◆ WORK INSTRUCTION
The entries follow. Print each one exactly.

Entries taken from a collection
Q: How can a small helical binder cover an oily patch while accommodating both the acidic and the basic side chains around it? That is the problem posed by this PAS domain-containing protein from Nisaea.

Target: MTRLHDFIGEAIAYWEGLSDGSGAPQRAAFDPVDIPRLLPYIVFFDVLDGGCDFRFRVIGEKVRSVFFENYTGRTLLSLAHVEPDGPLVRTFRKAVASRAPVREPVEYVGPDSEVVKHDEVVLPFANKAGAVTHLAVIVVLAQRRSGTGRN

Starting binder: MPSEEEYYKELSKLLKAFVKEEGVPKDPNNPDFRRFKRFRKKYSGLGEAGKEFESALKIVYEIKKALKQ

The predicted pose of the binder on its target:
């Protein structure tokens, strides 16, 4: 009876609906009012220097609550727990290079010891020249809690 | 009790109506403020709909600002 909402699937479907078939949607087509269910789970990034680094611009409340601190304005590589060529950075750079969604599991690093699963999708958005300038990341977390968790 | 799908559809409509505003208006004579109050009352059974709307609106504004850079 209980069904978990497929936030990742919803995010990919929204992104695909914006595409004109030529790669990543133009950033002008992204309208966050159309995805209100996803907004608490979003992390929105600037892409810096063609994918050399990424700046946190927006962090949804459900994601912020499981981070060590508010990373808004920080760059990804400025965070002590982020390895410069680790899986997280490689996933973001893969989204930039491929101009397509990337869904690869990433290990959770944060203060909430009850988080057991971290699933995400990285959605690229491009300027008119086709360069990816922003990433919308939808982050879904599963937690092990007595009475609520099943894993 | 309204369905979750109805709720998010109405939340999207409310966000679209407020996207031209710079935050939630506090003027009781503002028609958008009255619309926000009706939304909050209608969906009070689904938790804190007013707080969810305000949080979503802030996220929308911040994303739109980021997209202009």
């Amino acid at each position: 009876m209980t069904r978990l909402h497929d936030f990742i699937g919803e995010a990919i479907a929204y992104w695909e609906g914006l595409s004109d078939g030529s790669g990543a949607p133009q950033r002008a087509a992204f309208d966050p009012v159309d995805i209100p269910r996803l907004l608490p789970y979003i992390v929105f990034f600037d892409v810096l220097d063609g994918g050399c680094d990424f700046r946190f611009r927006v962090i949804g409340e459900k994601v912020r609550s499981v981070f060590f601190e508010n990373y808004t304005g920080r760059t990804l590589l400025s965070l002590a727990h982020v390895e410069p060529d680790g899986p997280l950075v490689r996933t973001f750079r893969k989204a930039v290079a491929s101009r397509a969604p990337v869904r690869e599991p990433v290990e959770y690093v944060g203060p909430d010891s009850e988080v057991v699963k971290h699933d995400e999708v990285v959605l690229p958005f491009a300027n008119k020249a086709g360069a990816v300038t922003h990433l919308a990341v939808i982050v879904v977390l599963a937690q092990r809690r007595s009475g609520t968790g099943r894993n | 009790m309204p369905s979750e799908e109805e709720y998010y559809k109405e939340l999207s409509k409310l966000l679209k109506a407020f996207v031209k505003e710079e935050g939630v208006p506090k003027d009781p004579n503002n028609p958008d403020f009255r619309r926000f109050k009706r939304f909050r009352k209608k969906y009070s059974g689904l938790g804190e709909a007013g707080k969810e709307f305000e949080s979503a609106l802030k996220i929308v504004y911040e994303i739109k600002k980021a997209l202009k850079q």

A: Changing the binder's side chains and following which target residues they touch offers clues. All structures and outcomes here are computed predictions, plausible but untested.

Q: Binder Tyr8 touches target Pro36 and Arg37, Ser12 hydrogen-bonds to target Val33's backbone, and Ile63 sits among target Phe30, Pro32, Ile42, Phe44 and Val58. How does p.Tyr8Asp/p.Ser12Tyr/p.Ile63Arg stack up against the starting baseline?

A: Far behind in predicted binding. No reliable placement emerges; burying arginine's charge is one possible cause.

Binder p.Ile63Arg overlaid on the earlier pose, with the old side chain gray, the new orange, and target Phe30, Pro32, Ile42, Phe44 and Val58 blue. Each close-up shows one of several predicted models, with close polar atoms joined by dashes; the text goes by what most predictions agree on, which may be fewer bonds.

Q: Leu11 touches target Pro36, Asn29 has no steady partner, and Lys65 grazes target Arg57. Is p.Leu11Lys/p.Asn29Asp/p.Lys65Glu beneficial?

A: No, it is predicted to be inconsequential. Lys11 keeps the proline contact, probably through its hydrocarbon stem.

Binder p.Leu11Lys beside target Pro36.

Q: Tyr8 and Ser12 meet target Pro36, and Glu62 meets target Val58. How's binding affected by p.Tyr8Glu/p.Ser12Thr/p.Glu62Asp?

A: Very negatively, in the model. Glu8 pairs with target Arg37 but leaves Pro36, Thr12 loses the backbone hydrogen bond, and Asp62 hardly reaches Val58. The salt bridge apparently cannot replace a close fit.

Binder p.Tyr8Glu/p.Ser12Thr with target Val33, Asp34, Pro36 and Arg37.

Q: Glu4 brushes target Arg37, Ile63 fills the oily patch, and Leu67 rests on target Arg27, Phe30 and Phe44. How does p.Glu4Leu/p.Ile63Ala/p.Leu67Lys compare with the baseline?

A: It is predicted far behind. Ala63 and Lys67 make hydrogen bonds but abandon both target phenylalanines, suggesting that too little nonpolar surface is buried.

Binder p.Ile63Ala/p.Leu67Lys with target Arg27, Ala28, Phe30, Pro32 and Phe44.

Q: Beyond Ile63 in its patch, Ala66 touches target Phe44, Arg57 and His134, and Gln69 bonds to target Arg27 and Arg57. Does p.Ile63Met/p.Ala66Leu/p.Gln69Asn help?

◆ THE ANSWER
Q: How can a small helical binder cover an oily patch while accommodating both the acidic and the basic side chains around it? That is the problem posed by this PAS domain-containing protein from Nisaea.

Target: MTRLHDFIGEAIAYWEGLSDGSGAPQRAAFDPVDIPRLLPYIVFFDVLDGGCDFRFRVIGEKVRSVFFENYTGRTLLSLAHVEPDGPLVRTFRKAVASRAPVREPVEYVGPDSEVVKHDEVVLPFANKAGAVTHLAVIVVLAQRRSGTGRN

Starting binder: MPSEEEYYKELSKLLKAFVKEEGVPKDPNNPDFRRFKRFRKKYSGLGEAGKEFESALKIVYEIKKALKQ

The predicted pose of the binder on its target:
């Protein structure tokens, strides 16, 4: 009876609906009012220097609550727990290079010891020249809690 | 009790109506403020709909600002 909402699937479907078939949607087509269910789970990034680094611009409340601190304005590589060529950075750079969604599991690093699963999708958005300038990341977390968790 | 799908559809409509505003208006004579109050009352059974709307609106504004850079 209980069904978990497929936030990742919803995010990919929204992104695909914006595409004109030529790669990543133009950033002008992204309208966050159309995805209100996803907004608490979003992390929105600037892409810096063609994918050399990424700046946190927006962090949804459900994601912020499981981070060590508010990373808004920080760059990804400025965070002590982020390895410069680790899986997280490689996933973001893969989204930039491929101009397509990337869904690869990433290990959770944060203060909430009850988080057991971290699933995400990285959605690229491009300027008119086709360069990816922003990433919308939808982050879904599963937690092990007595009475609520099943894993 | 309204369905979750109805709720998010109405939340999207409310966000679209407020996207031209710079935050939630506090003027009781503002028609958008009255619309926000009706939304909050209608969906009070689904938790804190007013707080969810305000949080979503802030996220929308911040994303739109980021997209202009």
């Amino acid at each position: 009876m209980t069904r978990l909402h497929d936030f990742i699937g919803e995010a990919i479907a929204y992104w695909e609906g914006l595409s004109d078939g030529s790669g990543a949607p133009q950033r002008a087509a992204f309208d966050p009012v159309d995805i209100p269910r996803l907004l608490p789970y979003i992390v929105f990034f600037d892409v810096l220097d063609g994918g050399c680094d990424f700046r946190f611009r927006v962090i949804g409340e459900k994601v912020r609550s499981v981070f060590f601190e508010n990373y808004t304005g920080r760059t990804l590589l400025s965070l002590a727990h982020v390895e410069p060529d680790g899986p997280l950075v490689r996933t973001f750079r893969k989204a930039v290079a491929s101009r397509a969604p990337v869904r690869e599991p990433v290990e959770y690093v944060g203060p909430d010891s009850e988080v057991v699963k971290h699933d995400e999708v990285v959605l690229p958005f491009a300027n008119k020249a086709g360069a990816v300038t922003h990433l919308a990341v939808i982050v879904v977390l599963a937690q092990r809690r007595s009475g609520t968790g099943r894993n | 009790m309204p369905s979750e799908e109805e709720y998010y559809k109405e939340l999207s409509k409310l966000l679209k109506a407020f996207v031209k505003e710079e935050g939630v208006p506090k003027d009781p004579n503002n028609p958008d403020f009255r619309r926000f109050k009706r939304f909050r009352k209608k969906y009070s059974g689904l938790g804190e709909a007013g707080k969810e709307f305000e949080s979503a609106l802030k996220i929308v504004y911040e994303i739109k600002k980021a997209l202009k850079q």

A: Changing the binder's side chains and following which target residues they touch offers clues. All structures and outcomes here are computed predictions, plausible but untested.

Q: Binder Tyr8 touches target Pro36 and Arg37, Ser12 hydrogen-bonds to target Val33's backbone, and Ile63 sits among target Phe30, Pro32, Ile42, Phe44 and Val58. How does p.Tyr8Asp/p.Ser12Tyr/p.Ile63Arg stack up against the starting baseline?

A: Far behind in predicted binding. No reliable placement emerges; burying arginine's charge is one possible cause.

Binder p.Ile63Arg overlaid on the earlier pose, with the old side chain gray, the new orange, and target Phe30, Pro32, Ile42, Phe44 and Val58 blue. Each close-up shows one of several predicted models, with close polar atoms joined by dashes; the text goes by what most predictions agree on, which may be fewer bonds.

Q: Leu11 touches target Pro36, Asn29 has no steady partner, and Lys65 grazes target Arg57. Is p.Leu11Lys/p.Asn29Asp/p.Lys65Glu beneficial?

A: No, it is predicted to be inconsequential. Lys11 keeps the proline contact, probably through its hydrocarbon stem.

Binder p.Leu11Lys beside target Pro36.

Q: Tyr8 and Ser12 meet target Pro36, and Glu62 meets target Val58. How's binding affected by p.Tyr8Glu/p.Ser12Thr/p.Glu62Asp?

A: Very negatively, in the model. Glu8 pairs with target Arg37 but leaves Pro36, Thr12 loses the backbone hydrogen bond, and Asp62 hardly reaches Val58. The salt bridge apparently cannot replace a close fit.

Binder p.Tyr8Glu/p.Ser12Thr with target Val33, Asp34, Pro36 and Arg37.

Q: Glu4 brushes target Arg37, Ile63 fills the oily patch, and Leu67 rests on target Arg27, Phe30 and Phe44. How does p.Glu4Leu/p.Ile63Ala/p.Leu67Lys compare with the baseline?

A: It is predicted far behind. Ala63 and Lys67 make hydrogen bonds but abandon both target phenylalanines, suggesting that too little nonpolar surface is buried.

Binder p.Ile63Ala/p.Leu67Lys with target Arg27, Ala28, Phe30, Pro32 and Phe44.

Q: Beyond Ile63 in its patch, Ala66 touches target Phe44, Arg57 and His134, and Gln69 bonds to target Arg27 and Arg57. Does p.Ile63Met/p.Ala66Leu/p.Gln69Asn help?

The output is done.